Maurice Wilkes led the team that built EDSAC, an early computer, in the late 1940s. In 1949, he wrote about a realization he had while working on the computer. The EDSAC was housed on the top floor of the building with the tape-punching and editing equipment one floor below it:

“It was on one of my journeys between the EDSAC room and the punching equipment that ‘hesitating at the angles of stairs’ the realization came over me with full force that a good part of the remainder of my life was going to be spent in finding errors in my own programs.” — Maurice Wilkes, Memoirs of a Computer Pioneer, 1985

So, debugging has always gone hand in hand with programming. Practices like continuous integration or effective telemetry can help us to surface issues, but once a problem is in front of us we need to roll up our sleeves and figure out exactly why it is manifesting now.

The problem can be in our own code, in a colleague’s, or in some library or infrastructure we depend upon. Often it’s a subtle and confusing mix, comprising multiple interactions running right through our software and hardware stack.

It can be difficult to get from symptoms — like a problem report or a stack trace — to causes. It’s something we tend to learn on the job and unevenly, rather than in a systematic way.
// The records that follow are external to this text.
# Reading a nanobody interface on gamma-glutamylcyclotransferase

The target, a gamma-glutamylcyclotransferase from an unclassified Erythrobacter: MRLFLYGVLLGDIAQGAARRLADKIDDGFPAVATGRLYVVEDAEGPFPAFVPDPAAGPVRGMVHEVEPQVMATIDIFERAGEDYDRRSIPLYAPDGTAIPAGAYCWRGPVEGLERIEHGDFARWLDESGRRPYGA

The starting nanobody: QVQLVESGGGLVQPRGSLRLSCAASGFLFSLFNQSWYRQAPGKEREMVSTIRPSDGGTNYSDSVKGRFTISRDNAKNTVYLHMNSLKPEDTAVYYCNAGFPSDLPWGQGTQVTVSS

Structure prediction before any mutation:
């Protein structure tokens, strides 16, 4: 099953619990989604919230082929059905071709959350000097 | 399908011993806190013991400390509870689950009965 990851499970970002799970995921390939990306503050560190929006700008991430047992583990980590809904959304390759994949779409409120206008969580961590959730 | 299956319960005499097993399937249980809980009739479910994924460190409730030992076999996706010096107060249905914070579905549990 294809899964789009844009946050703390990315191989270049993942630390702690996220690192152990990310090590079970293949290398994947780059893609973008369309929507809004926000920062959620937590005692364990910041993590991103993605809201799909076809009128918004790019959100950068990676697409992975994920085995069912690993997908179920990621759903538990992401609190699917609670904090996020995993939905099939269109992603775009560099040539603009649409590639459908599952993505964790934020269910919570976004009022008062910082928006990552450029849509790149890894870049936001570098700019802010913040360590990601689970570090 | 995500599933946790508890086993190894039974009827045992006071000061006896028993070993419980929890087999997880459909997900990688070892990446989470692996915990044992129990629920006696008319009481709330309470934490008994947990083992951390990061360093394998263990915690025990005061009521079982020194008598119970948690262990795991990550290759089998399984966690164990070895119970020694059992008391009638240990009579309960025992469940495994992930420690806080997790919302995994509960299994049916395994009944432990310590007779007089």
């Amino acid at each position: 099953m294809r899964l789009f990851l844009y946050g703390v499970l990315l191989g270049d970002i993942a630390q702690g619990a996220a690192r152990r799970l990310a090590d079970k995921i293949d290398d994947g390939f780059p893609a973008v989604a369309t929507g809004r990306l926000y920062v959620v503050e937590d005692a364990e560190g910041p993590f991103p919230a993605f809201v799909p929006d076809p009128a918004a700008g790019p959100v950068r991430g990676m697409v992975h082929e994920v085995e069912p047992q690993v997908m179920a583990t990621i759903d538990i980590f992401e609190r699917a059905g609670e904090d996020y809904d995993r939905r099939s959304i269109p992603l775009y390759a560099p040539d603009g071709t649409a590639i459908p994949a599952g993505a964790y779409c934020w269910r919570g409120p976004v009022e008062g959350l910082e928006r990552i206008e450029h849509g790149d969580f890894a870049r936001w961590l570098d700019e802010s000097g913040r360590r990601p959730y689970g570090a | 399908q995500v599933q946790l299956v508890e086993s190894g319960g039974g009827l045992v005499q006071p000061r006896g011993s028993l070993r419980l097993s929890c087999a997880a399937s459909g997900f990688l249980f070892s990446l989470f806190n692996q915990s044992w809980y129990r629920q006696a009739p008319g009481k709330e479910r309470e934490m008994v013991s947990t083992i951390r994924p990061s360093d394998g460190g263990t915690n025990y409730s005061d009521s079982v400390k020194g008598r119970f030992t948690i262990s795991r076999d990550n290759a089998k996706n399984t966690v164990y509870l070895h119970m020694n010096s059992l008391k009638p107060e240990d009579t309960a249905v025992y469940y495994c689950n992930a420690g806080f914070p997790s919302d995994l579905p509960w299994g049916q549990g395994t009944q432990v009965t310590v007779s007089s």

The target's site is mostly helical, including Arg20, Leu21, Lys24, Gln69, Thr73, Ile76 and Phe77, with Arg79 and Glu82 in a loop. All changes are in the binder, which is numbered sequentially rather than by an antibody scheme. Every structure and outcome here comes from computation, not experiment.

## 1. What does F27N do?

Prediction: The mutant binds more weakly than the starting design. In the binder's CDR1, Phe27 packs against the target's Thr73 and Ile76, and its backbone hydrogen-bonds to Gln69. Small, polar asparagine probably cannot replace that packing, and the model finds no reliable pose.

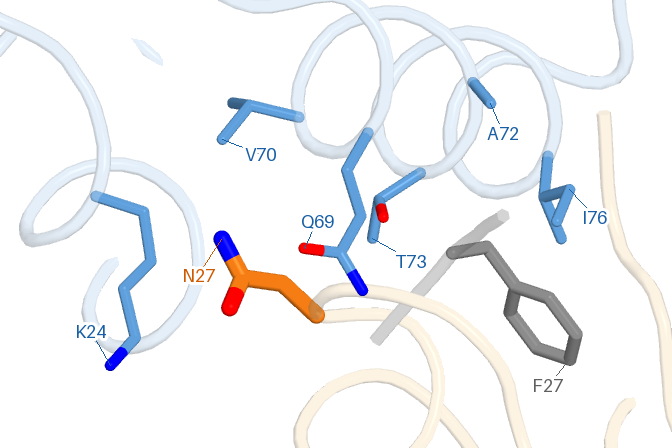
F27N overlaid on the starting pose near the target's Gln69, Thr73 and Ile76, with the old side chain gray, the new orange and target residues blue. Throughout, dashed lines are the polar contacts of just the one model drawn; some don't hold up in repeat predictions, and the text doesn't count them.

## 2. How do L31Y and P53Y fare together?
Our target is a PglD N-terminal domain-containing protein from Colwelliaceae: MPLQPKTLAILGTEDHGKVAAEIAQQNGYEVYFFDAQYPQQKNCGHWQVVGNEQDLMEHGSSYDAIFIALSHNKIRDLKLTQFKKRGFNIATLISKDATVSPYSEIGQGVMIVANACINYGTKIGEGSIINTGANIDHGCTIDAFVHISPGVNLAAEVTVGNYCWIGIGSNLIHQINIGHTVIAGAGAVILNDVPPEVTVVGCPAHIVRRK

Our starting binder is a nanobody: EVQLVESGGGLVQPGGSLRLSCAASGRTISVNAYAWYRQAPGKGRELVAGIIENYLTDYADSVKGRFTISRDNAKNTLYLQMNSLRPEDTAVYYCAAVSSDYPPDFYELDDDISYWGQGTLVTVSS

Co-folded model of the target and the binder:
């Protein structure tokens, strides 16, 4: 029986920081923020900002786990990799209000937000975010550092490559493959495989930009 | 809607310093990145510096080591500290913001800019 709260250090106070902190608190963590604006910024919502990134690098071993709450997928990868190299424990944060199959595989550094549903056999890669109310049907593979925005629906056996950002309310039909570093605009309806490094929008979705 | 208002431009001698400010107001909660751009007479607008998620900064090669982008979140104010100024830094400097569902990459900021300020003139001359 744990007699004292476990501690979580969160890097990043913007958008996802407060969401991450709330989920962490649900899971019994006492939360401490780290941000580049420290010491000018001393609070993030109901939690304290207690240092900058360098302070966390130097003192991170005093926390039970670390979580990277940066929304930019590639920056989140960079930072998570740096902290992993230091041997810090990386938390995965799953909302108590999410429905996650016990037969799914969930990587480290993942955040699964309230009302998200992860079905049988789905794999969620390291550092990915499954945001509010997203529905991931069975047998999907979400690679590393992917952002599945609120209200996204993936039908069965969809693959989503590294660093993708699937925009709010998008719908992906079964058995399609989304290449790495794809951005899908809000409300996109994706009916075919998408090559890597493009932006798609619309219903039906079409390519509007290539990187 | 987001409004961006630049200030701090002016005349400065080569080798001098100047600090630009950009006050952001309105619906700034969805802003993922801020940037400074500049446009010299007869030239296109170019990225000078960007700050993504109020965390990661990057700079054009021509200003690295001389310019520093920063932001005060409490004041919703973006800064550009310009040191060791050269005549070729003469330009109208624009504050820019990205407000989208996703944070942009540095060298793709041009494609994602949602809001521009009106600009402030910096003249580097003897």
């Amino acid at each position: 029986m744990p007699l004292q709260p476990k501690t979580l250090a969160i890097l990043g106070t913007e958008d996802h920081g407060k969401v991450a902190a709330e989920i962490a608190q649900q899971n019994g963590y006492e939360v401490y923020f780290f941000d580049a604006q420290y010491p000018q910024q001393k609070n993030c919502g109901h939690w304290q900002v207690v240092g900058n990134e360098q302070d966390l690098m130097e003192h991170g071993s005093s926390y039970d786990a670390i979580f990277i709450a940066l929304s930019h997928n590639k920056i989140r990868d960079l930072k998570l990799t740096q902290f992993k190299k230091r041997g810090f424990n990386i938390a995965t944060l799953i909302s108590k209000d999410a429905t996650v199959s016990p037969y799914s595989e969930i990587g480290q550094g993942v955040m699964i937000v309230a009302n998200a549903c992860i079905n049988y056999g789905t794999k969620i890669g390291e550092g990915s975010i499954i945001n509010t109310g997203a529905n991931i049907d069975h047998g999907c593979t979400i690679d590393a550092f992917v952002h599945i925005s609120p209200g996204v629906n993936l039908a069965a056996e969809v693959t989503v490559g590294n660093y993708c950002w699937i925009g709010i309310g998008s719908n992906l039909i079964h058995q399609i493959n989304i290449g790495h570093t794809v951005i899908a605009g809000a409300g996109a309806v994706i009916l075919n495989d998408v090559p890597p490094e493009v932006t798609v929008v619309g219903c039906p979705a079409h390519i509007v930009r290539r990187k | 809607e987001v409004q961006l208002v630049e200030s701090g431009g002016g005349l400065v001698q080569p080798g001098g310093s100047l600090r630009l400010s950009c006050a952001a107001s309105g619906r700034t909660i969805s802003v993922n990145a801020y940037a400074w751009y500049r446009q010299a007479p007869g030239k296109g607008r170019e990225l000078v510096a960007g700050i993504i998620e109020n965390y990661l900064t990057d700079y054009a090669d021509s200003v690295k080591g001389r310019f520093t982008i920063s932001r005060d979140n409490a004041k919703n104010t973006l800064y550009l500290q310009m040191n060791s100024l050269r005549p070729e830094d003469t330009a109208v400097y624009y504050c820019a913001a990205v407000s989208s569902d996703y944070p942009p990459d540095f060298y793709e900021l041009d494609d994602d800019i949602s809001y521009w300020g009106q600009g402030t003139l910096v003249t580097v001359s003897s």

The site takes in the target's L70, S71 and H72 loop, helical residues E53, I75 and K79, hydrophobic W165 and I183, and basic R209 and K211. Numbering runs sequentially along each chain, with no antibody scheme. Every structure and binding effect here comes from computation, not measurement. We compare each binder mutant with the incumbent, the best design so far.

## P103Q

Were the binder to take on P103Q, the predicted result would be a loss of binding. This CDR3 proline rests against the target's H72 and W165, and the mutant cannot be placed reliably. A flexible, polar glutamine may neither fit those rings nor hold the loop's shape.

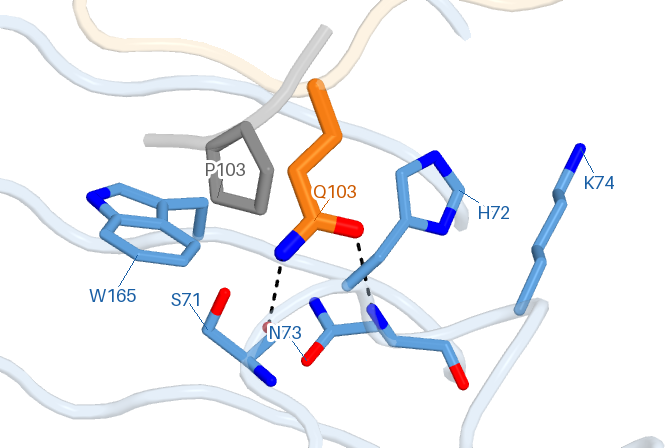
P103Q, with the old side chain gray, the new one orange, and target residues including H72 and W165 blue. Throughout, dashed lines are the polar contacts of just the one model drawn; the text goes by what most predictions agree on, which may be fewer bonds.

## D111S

But debugging quickly and effectively is learnable, just like everything else in technology.


We can work back from the symptoms in an iterative series of steps. Or we can start at the “top,” where the system began its work, and follow code down to form a model of the problem.

Whatever the approach, the method is more or less scientific:

  • Look at the facts we have
  • Try to reason about the state the system was in when it broke
  • Form a hypothesis about what happened
  • Test it, using existing telemetry or new code, changing one thing at a time
  • Repeat the process until you find the error


In a discussion of debugging across our engineering teams, Marc gave a great example illustrating this approach:

Last week I was debugging a strange RabbitMQ issue where messages were not being delivered as part of a migration between two clusters.

  • Fact: The message was not delivered.
  • Hypothesis: The message was not sent.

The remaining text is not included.